1. The effect of nifedipine on charge movement was studied in cut twitch fibres of Rana temporaria with a double Vaseline-gap voltage-clamp technique. The steady-state charge-voltage (Q-V) plot, in the absence or presence of nifedipine, was separated into Q beta and Q gamma components by fitting with a sum of two Boltzmann distribution functions. 2. When a fibre was held at -90 mV, low concentrations (around 20 nM) of nifedipine suppressed a large fraction of Q beta than Q gamma. Higher concentrations of nifedipine suppressed Q gamma more effectively than Q beta, but even 2 microM-nifedipine did not suppress Q beta and Q gamma completely. Ten micromolar was required for complete suppression of Q gamma. Nifedipine thus suppressed Q beta and Q gamma with different dose dependencies. 3. When the holding potential was changed to -70 mV, some Q beta and Q gamma were inactivated. Low concentrations (around 20 nM) of nifedipine still suppressed a larger fraction of the mobile Q beta than the mobile Q gamma. Higher concentrations of nifedipine also suppressed Q gamma more effectively than Q beta, but 2 microM-nifedipine was sufficient to suppress Q gamma completely. Hence, at this slightly depolarized holding potential, nifedipine also suppressed Q beta and Q gamma with different dose dependencies. 4. A portion of Q beta appeared to be resistant to the action of nifedipine. At -70 mV, the blockage of the nifedipine-sensitive portion of Q beta appeared to saturate at 2 microM of the drug.
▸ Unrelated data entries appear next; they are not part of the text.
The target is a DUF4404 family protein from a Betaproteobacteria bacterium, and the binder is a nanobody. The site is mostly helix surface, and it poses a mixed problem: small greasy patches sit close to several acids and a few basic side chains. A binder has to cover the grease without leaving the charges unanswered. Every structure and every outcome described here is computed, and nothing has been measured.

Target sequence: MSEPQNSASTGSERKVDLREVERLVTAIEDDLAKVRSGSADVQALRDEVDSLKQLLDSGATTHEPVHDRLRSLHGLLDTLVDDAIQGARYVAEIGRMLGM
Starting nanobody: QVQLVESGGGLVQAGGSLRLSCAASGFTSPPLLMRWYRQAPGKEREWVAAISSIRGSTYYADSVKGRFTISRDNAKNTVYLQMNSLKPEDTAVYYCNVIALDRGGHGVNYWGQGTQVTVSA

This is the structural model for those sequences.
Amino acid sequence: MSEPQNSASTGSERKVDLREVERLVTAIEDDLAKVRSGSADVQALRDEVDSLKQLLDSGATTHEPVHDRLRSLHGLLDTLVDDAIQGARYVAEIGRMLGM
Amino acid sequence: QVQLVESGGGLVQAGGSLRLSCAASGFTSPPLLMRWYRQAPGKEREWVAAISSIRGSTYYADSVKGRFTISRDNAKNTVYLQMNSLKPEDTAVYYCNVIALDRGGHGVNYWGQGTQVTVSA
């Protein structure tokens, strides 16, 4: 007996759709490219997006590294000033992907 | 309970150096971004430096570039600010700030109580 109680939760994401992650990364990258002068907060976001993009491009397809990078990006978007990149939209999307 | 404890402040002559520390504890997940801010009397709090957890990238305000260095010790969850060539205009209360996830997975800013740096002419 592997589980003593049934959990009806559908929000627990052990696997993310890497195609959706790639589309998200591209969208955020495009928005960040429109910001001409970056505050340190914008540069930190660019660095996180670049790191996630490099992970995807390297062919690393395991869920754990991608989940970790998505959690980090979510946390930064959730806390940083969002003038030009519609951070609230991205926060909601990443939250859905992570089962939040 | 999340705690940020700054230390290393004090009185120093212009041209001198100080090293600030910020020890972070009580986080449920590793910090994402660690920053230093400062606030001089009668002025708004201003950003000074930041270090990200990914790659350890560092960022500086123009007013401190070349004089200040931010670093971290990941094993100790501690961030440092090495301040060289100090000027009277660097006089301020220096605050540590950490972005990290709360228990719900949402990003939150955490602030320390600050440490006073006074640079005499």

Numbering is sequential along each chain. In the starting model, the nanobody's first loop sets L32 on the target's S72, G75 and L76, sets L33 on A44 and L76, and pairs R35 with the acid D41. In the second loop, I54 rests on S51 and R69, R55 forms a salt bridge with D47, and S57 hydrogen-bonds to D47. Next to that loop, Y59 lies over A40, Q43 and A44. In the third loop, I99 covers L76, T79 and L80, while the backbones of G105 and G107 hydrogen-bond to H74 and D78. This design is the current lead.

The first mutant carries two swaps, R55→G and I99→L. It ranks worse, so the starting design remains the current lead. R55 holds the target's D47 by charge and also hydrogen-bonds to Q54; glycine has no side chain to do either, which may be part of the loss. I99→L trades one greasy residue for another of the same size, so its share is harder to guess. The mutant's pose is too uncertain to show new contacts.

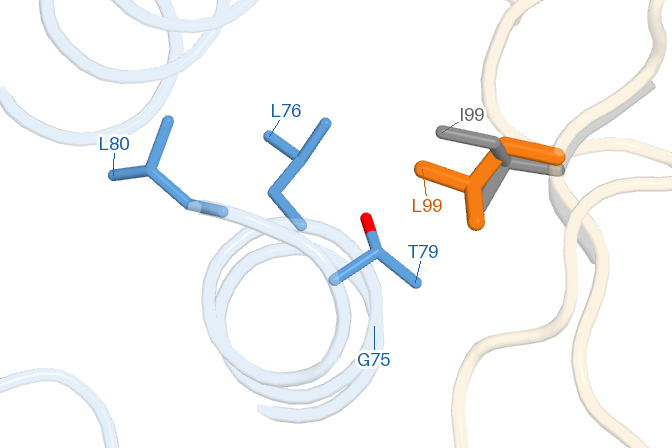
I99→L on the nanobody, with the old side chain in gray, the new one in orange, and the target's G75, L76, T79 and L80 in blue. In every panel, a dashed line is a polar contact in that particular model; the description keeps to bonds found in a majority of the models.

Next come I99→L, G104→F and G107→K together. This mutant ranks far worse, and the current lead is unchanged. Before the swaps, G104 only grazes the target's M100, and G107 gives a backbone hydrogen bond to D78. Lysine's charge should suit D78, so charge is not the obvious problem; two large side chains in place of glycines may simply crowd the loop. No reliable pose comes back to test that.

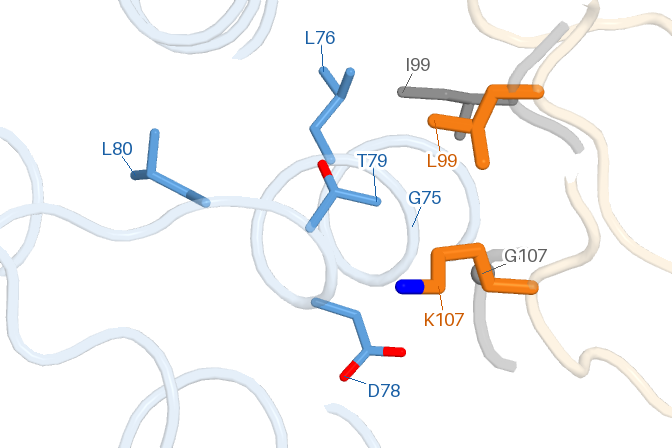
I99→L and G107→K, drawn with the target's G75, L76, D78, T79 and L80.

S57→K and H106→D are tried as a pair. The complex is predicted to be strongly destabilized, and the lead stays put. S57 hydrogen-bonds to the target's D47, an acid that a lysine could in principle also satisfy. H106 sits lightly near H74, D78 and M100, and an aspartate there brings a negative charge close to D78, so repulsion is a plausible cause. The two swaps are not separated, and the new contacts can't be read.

At -90 mV, the nifedipine-resistant portion of Q beta was more difficult to identify, because the blockage of the nifedipine-sensitive portion of Q beta did not saturate at 2 microM. 5. Based on double-reciprocal plots for the dose-response relationships, the half-blocking concentration of nifedipine for Q beta was found to be 14-19 nM at -90 mV and less than 13 nM at -70 mV, whereas that for Q gamma was approximately 1.6 microM at -90 mV and 120 nM at -70 mV. Thus, nifedipine suppressed Q gamma in a voltage-dependent manner, but its suppression of Q beta was much less voltage dependent. 6. It was demonstrated that the enhancement in the blockage of charge movement by maintained depolarization could not be achieved by depolarizing pulses lasting up to hundreds of milliseconds. 7. The difference in the half-blocking concentrations of nifedipine for Q beta and Q gamma implies that Q beta and Q gamma cannot be tightly coupled.